Nun das Ei in der restlichen Milch verquirlen und mit dem Zucker und der Prise Salz zur Mehlmischung geben. Mit den Knethaken des Handrührers den Teig solange kräftig kneten, bis er Blasen schlägt und sich vom Schüsselrand löst.

Hefeteig für Dampfnudeln    Dampfnudeln auf dem Backbrett

Zu einer Rolle formen und in 12-14 Teile schneiden. Glatte Bällchen formen und auf einem bemehlten Backbrett, mit einem Küchentuch abgedeckt, 30 Minuten an warmer Stelle gehen lassen.

Dampfnudeln werden gedämpft  fertige Dampfnudeln

In einer hohen Pfanne oder einem flachen Bräter (Ø 28 cm) mit gut schließendem Deckel das Fett, etwa 1 Finger hoch Wasser (ca. 200 ml) und 1 TL Salz aufkochen und 6-7 Teigbällchen reingeben, den Deckel schließen und die Hitze auf mittlere Stufe, nach 10 Minuten auf die kleinste Stufe zurück schalten. Die Dampfnudeln ca. 20 Minuten garen, bis das Wasser verdampft ist und sich eine schöne Kruste gebildet hat.

Wenn die ersten Dampfnudeln fertig sind, den Rest auf die gleiche Weise dämpfen.

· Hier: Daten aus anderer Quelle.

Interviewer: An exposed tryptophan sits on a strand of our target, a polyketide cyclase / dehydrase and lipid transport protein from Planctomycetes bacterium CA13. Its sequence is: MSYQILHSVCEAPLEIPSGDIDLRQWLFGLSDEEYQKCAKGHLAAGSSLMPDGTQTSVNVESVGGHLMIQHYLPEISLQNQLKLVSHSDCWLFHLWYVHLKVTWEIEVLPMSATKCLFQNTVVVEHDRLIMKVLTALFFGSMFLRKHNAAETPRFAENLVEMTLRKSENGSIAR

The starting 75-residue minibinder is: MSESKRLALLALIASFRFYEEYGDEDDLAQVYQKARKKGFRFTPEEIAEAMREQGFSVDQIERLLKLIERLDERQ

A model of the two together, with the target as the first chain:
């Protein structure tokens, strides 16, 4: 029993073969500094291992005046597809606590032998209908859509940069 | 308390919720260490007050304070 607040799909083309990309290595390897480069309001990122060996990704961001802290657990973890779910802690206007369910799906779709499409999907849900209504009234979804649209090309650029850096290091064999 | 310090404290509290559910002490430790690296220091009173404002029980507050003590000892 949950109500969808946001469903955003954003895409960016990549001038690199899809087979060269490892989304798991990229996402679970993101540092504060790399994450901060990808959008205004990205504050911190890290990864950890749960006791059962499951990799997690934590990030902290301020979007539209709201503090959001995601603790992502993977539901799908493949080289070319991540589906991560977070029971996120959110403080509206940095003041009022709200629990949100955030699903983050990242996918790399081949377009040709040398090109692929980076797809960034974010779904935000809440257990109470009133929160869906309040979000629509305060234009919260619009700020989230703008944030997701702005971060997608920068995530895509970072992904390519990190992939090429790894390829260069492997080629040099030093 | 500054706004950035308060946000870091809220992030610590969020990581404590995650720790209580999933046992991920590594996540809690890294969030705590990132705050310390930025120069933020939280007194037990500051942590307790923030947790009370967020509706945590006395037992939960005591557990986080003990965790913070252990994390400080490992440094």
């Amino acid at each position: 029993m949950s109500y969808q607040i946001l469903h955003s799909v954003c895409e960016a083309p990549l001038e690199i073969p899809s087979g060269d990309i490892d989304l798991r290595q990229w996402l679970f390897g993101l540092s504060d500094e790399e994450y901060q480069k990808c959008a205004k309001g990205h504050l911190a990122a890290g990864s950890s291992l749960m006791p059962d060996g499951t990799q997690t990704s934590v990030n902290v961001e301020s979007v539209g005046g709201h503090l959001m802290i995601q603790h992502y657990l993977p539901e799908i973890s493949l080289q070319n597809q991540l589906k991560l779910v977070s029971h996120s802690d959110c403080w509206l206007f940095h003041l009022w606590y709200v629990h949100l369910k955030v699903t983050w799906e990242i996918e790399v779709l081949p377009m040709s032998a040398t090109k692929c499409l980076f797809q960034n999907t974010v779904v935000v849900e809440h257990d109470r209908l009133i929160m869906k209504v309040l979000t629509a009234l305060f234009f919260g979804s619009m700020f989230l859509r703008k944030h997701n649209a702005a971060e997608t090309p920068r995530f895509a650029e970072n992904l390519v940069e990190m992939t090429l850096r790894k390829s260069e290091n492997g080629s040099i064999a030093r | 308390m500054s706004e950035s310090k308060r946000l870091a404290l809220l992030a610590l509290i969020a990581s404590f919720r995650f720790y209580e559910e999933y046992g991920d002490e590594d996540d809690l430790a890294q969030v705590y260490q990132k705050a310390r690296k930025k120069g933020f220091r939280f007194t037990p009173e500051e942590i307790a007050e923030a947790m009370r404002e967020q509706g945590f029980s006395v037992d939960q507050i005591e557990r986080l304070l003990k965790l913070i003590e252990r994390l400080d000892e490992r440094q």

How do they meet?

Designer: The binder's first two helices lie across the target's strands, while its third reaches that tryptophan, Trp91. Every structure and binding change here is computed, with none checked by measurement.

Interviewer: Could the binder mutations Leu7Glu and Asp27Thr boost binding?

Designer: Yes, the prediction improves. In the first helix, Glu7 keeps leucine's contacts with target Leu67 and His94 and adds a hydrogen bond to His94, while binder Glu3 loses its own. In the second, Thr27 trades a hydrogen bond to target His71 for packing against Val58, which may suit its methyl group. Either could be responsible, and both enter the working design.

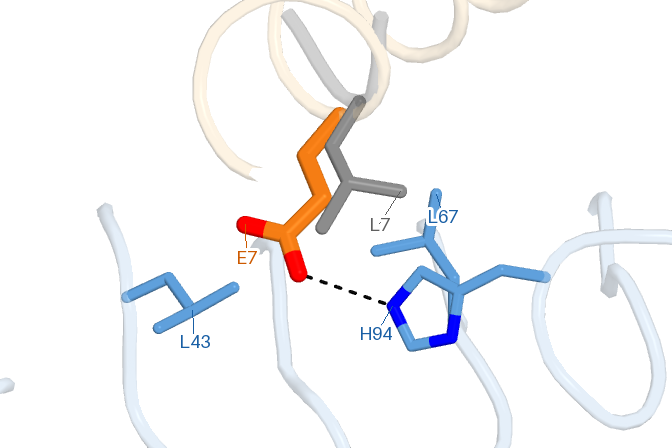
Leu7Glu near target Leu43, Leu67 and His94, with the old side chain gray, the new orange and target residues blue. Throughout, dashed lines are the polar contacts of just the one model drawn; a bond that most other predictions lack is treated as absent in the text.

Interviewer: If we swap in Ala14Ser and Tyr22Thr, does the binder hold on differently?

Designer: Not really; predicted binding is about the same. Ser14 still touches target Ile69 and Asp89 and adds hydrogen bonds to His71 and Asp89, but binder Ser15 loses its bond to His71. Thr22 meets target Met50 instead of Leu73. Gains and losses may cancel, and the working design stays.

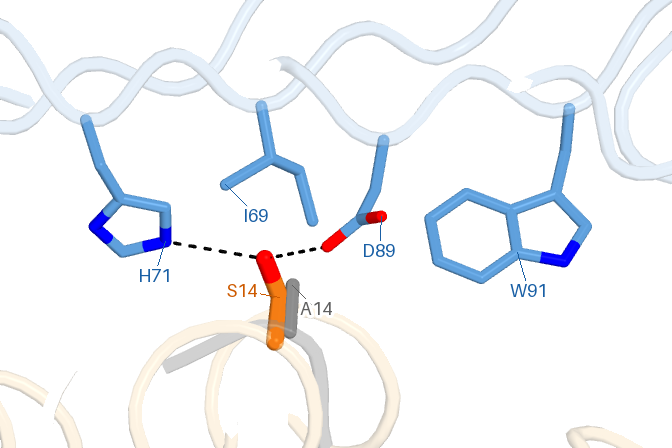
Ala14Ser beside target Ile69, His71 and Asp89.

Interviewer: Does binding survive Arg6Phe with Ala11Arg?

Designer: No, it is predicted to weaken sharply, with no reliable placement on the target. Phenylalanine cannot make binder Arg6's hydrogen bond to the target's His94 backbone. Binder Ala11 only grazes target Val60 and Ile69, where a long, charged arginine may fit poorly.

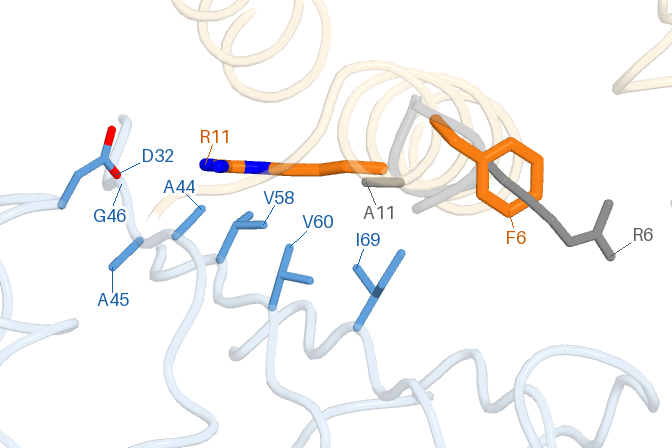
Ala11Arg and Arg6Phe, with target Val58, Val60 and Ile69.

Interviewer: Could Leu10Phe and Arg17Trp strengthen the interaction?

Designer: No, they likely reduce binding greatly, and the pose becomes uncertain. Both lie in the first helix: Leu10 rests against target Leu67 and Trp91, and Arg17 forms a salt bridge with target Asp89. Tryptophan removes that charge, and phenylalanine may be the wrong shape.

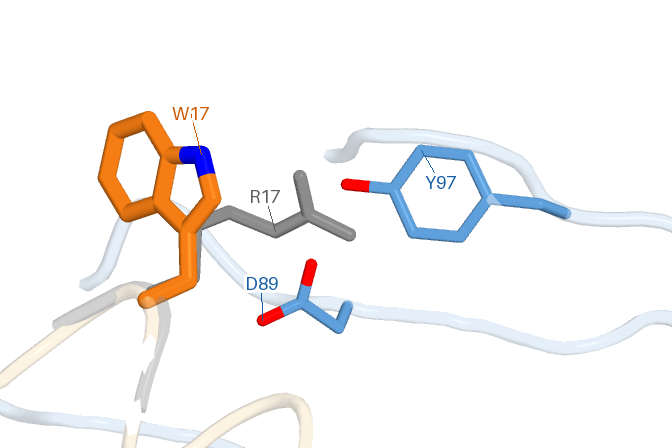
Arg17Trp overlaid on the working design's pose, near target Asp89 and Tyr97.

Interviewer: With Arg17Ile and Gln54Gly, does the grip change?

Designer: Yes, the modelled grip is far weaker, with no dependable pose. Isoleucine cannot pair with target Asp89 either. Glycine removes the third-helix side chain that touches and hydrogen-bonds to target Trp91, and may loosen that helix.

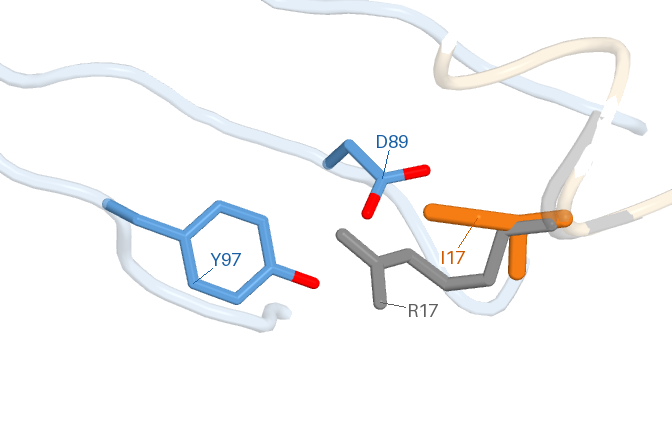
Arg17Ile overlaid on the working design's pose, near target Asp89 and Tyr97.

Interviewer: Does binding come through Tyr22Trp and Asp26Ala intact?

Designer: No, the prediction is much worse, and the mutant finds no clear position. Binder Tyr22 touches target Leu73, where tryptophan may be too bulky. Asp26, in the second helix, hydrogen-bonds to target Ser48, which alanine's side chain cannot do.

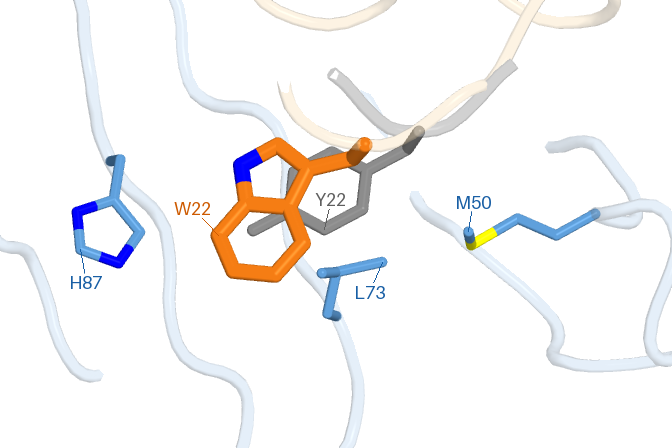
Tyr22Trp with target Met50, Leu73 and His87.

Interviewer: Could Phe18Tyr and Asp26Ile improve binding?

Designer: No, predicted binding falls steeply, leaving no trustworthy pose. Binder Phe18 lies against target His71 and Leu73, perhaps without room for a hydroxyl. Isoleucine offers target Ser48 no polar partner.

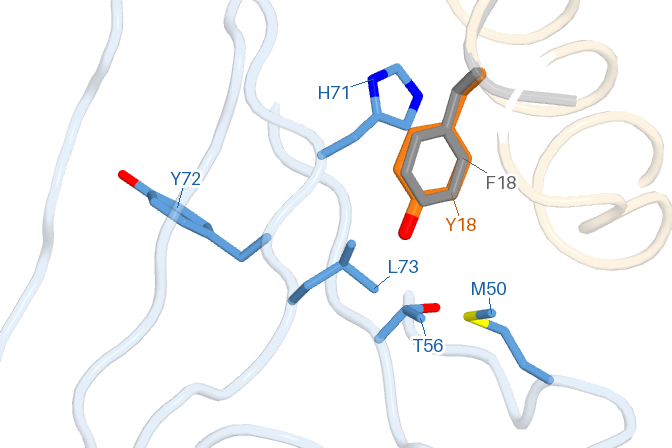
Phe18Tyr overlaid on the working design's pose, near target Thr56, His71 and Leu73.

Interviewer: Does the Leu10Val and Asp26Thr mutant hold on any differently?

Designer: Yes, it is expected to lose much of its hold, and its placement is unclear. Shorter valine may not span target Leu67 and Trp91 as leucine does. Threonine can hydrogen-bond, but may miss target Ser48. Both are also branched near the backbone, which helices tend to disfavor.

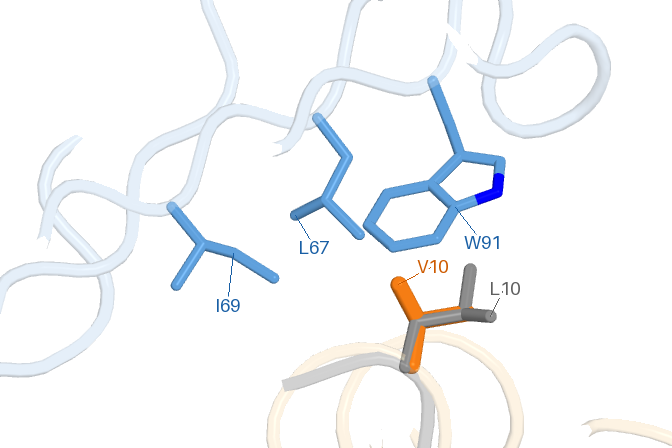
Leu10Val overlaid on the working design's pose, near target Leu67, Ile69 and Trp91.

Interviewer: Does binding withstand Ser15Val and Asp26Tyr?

Oder, so man hat, gleichzeitig in zwei großen Pfannen backen, das spart Zeit.

Weinsoße

Alle Zutaten in einen Topf geben und mit dem Schneebesen schaumig schlagen bis es einmal aufkocht. Dann gleich vom Herd nehmen, nicht weiterkochen lassen! Die Weinsoße zu den Dampfnudeln servieren.

Tipps

Damit die empfindliche Mehlspeise nicht zusammenfällt, darf der Topfdeckel während des Kochens nicht geöffnet werden. Hilfreich ist hier eine Pfanne mit Glasdeckel, bei der man den Zustand optisch kontrollieren kann. Gut geeignet ist auch beschichtetes Kochgeschirr, da bleibt die Kruste nicht hängen.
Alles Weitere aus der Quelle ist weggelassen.